Но это завтра, знал мальчишка. Завтра, не сейчас. Потому что сейчас — веселье.
Старый Махяр не отрицал. Он заметил крадущегося к нему парнишку ещё задолго до того, как то показался — Рун не понимал, как старику это удаётся? Что его выдавало? И тут же находил внутри себя ответ — он-то взрослый, чего ему стесняться? Захочет — наколдует, что ему, запретят? Послушает, плюнет, да разотрёт — повезло ему. Рун не скрывал своей зависти к годам старика. Он же, закряхтев, приподнялся, качнул кувшином в руке в сторону мальчишки, сделал немаленький глоток. Словно дорогому гостю, протянул кувшин как угощение: Рун припал к нему губами, надеясь отведать чудного взрослого напитка — вина. Поморщился, ибо вместо него в кувшине был кислый до бесконечности яблочный сок. Как такое вообще можно пить?
— Пришёл? — Словно утратив зрение, спросил Мяхар. Рун сел прямо перед ним, будто для пущей наглядности; старик потрепал его по голове, дыхнул винным духом.
— Везёт тебе… — мальчишка осмелился высказать свою зависть. Давно мечтал, думал, что будет звучать круто, а получилось глупо.
— Ты так думаешь? — старик точно не страдал от уверенности. Сомневался он почти в каждой мелочи, выискивая в ней каверзный, грызущий изнутри подвох. Не бегая по поручениям Матриарха, он либо торчал в Шпиле, либо спорил с каждым, до кого мог дотянуться. Другие взрослые считали его странным, Рун считал счастливым. Но скажи он ему об этом, старый чародей наверняка бы нашел и здесь повод для спора.
— Спать тебе не надо ложиться, вот. Лежишь тут, на звёзды смотришь. Колдуешь. Когда захочешь. Вино, пьёшь…
— Сок, — Мяхар мягко запротестовал. — Яблочный. Куда в мои седины вино? Будешь ещё?

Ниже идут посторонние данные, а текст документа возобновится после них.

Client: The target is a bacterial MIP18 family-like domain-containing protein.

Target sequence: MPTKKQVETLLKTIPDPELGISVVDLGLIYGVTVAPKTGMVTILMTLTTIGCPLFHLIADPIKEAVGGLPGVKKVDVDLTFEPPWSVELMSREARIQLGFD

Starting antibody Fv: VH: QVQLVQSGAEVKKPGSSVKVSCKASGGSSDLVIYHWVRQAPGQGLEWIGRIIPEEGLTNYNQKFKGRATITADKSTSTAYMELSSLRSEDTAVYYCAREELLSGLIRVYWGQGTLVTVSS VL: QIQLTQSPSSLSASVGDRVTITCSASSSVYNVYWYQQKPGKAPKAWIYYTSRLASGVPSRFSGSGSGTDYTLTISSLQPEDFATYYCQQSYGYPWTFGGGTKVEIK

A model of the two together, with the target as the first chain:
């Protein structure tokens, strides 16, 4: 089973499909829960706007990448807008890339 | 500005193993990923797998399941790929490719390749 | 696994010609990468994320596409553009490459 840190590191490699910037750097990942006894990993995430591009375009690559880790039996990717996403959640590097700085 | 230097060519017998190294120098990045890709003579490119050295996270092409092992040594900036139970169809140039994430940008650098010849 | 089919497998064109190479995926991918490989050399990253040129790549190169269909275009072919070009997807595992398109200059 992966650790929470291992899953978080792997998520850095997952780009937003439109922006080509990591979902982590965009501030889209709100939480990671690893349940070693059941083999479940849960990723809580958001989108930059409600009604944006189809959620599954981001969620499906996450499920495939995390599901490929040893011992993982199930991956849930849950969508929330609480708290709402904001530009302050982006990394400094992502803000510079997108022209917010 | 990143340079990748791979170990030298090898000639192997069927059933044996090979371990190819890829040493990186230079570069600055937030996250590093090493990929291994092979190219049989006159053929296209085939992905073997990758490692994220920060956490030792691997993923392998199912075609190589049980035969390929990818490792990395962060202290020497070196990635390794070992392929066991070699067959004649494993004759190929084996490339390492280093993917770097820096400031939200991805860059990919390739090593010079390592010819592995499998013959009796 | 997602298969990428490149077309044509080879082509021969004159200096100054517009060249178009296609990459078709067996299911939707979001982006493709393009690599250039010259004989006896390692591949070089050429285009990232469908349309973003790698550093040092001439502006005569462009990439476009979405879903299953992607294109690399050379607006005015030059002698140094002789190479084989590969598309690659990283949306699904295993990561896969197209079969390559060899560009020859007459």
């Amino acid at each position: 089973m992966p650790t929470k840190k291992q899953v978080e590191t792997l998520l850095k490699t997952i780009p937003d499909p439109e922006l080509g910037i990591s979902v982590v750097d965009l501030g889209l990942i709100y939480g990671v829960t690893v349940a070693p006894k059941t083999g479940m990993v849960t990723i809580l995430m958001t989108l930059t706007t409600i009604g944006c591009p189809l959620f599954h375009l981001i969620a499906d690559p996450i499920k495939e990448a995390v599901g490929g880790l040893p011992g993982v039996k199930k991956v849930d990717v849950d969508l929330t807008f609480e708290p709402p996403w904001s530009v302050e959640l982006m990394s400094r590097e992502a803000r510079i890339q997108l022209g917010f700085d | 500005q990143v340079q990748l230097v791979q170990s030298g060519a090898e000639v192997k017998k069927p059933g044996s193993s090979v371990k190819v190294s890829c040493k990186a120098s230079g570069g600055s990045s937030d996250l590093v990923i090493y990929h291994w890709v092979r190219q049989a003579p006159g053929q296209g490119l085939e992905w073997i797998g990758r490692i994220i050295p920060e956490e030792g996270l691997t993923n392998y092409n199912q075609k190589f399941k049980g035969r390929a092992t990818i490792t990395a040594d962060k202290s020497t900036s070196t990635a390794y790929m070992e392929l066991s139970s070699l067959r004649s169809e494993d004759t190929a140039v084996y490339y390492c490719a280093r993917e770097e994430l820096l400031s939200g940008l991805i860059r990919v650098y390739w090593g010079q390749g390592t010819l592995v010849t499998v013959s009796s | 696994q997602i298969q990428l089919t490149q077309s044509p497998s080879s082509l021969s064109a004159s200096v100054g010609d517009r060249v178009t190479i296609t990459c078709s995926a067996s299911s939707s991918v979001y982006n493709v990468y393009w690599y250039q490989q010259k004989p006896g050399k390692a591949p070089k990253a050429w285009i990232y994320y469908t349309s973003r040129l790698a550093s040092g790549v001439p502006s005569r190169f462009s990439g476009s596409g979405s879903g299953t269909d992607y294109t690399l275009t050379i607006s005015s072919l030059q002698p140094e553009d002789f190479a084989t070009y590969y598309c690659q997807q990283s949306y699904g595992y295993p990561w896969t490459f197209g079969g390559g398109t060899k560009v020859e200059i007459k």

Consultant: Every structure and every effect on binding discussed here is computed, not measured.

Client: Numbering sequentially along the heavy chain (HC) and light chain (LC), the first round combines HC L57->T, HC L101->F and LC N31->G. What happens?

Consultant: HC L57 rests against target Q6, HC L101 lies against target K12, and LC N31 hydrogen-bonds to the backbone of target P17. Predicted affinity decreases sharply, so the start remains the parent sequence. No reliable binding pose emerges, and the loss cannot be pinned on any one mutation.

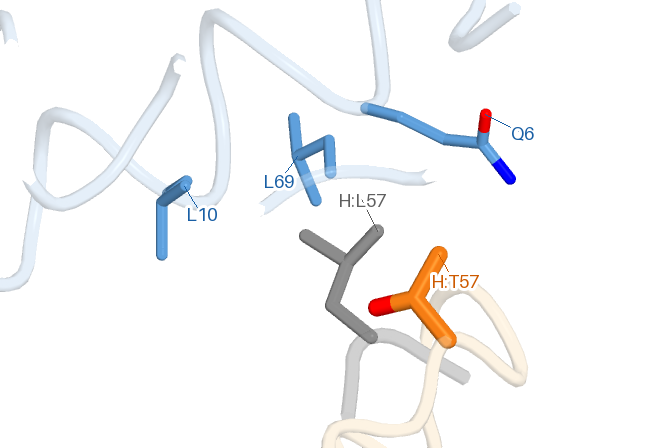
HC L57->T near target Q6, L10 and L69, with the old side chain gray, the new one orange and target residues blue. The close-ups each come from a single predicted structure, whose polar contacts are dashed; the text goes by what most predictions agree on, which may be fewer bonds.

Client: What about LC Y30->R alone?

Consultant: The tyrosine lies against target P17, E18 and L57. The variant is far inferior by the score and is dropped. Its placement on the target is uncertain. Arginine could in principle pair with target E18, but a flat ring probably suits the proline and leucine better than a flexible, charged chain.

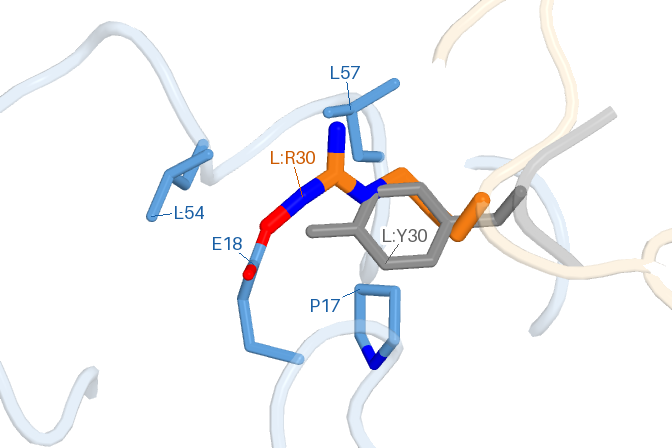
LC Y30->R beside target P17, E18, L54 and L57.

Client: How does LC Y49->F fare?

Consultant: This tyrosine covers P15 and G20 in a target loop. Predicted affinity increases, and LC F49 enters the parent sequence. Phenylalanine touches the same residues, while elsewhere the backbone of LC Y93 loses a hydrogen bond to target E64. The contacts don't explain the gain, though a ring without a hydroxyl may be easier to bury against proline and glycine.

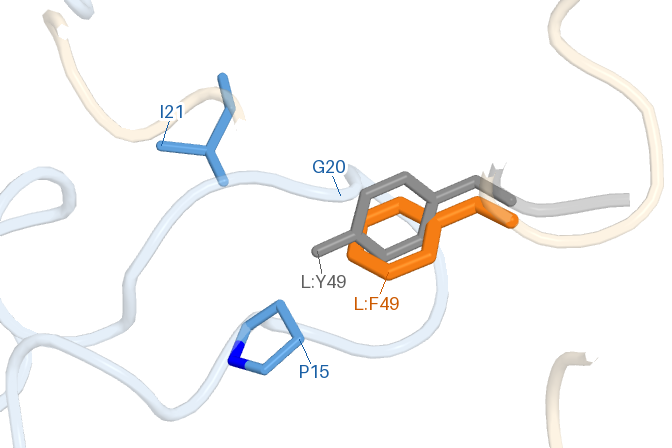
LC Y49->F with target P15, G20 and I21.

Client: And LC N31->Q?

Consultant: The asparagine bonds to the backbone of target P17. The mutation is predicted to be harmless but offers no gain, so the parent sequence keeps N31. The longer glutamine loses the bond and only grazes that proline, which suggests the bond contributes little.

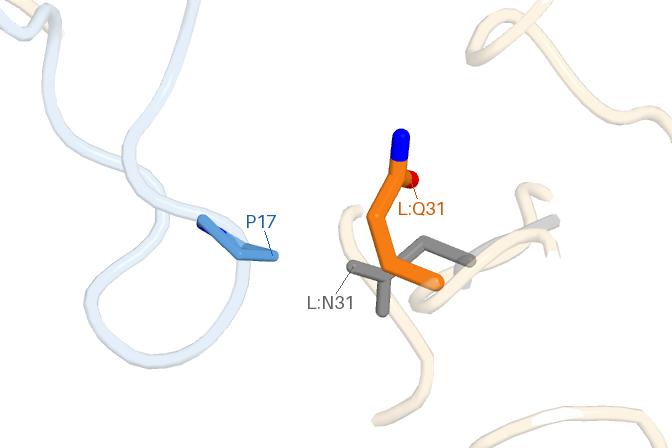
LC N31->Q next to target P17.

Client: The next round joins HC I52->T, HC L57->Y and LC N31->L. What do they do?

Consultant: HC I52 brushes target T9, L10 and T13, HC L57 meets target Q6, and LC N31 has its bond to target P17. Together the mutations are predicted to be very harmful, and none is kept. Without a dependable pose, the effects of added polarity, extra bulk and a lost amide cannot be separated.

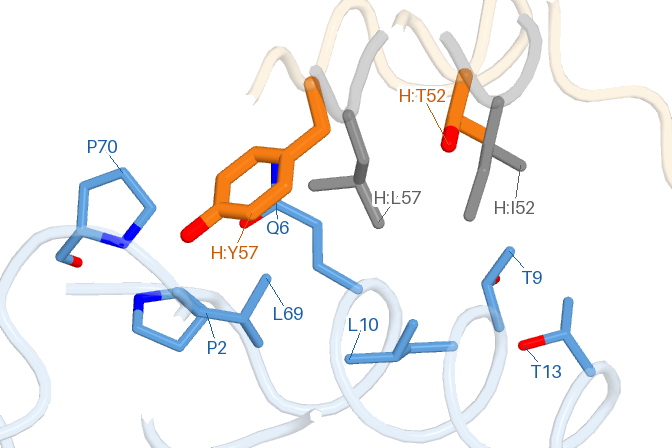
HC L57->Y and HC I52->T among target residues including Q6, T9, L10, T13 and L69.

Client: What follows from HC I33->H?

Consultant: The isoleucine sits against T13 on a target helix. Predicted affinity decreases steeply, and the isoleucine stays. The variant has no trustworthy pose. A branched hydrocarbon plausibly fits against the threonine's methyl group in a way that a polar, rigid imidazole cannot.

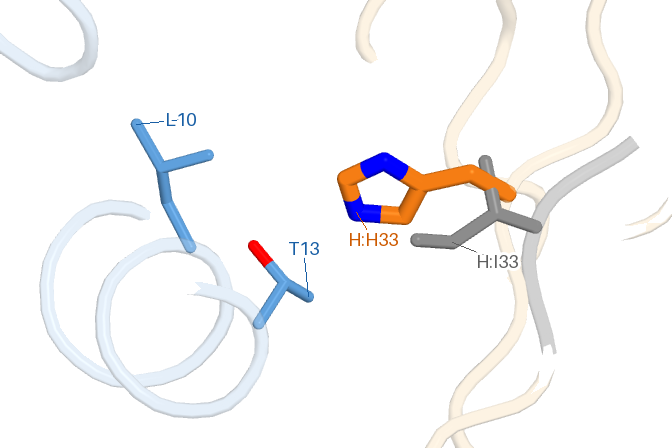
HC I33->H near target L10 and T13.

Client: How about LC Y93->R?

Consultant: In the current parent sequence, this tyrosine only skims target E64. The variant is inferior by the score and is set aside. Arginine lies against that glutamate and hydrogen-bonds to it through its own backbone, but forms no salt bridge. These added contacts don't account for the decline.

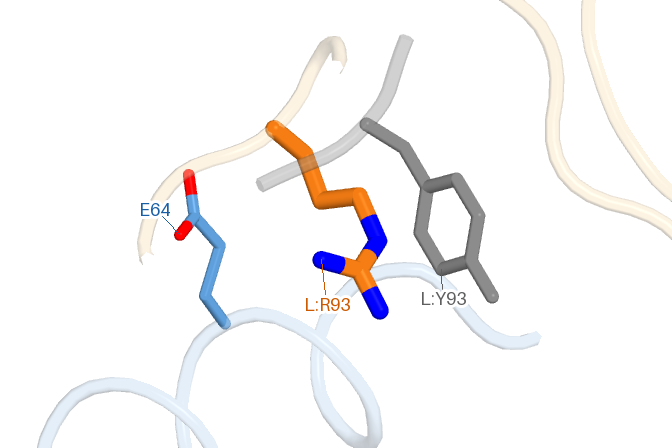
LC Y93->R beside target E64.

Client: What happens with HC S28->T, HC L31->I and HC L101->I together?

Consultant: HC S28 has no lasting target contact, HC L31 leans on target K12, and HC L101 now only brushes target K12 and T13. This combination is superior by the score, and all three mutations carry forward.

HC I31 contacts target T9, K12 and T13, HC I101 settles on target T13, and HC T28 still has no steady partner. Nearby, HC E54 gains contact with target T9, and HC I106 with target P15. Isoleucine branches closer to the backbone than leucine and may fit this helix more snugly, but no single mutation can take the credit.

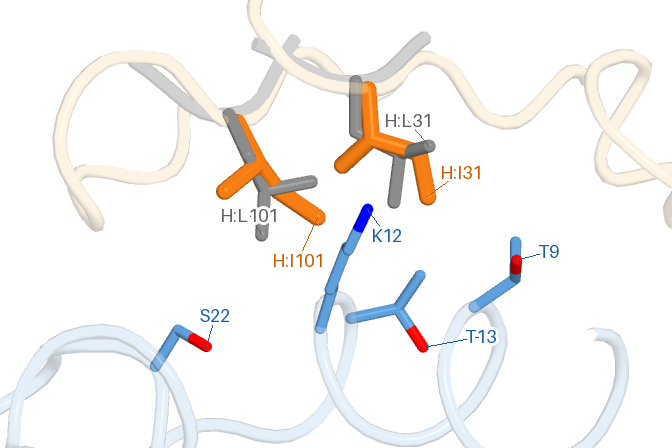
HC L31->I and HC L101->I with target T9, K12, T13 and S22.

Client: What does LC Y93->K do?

— Вино, — настаивал Рун, удивляясь собственной наглости. Сейчас, ждал он, сейчас Махяр стукнет его заклинанием по голове, подхватит, словно нашкодившего котёнка и притащит вниз, к остальным. Скажет — поглядите-ка! Сам мал, а спорить горазд! Неплохо бы проучить!
И ведь проучат так, что на всю жизнь запомнится…
Не ударил, не подхватил, не потащил. Лишь усмехнулся, отрицательно покачав головой.
— Экий паршивец, а? Мелок, что твоя горошина, а наглости на целую кукурузу! Ну-ка, говори, принёс?
Парень вместо ответа разжал кулачок, показал содержимое старику. Тот потрогал глиняный комок на ладони, всё ещё сомневаясь. Потом понимающе крякнул, взял себе, растёр меж пальцев, блаженно зажмурился. Сухая мана была под запретом, и хранилась лично у Матриарха — только сейчас до мальчишки дошло, что поймай его кто-нибудь с этой ношей, и уж ругали бы его точно не за ночную прогулку.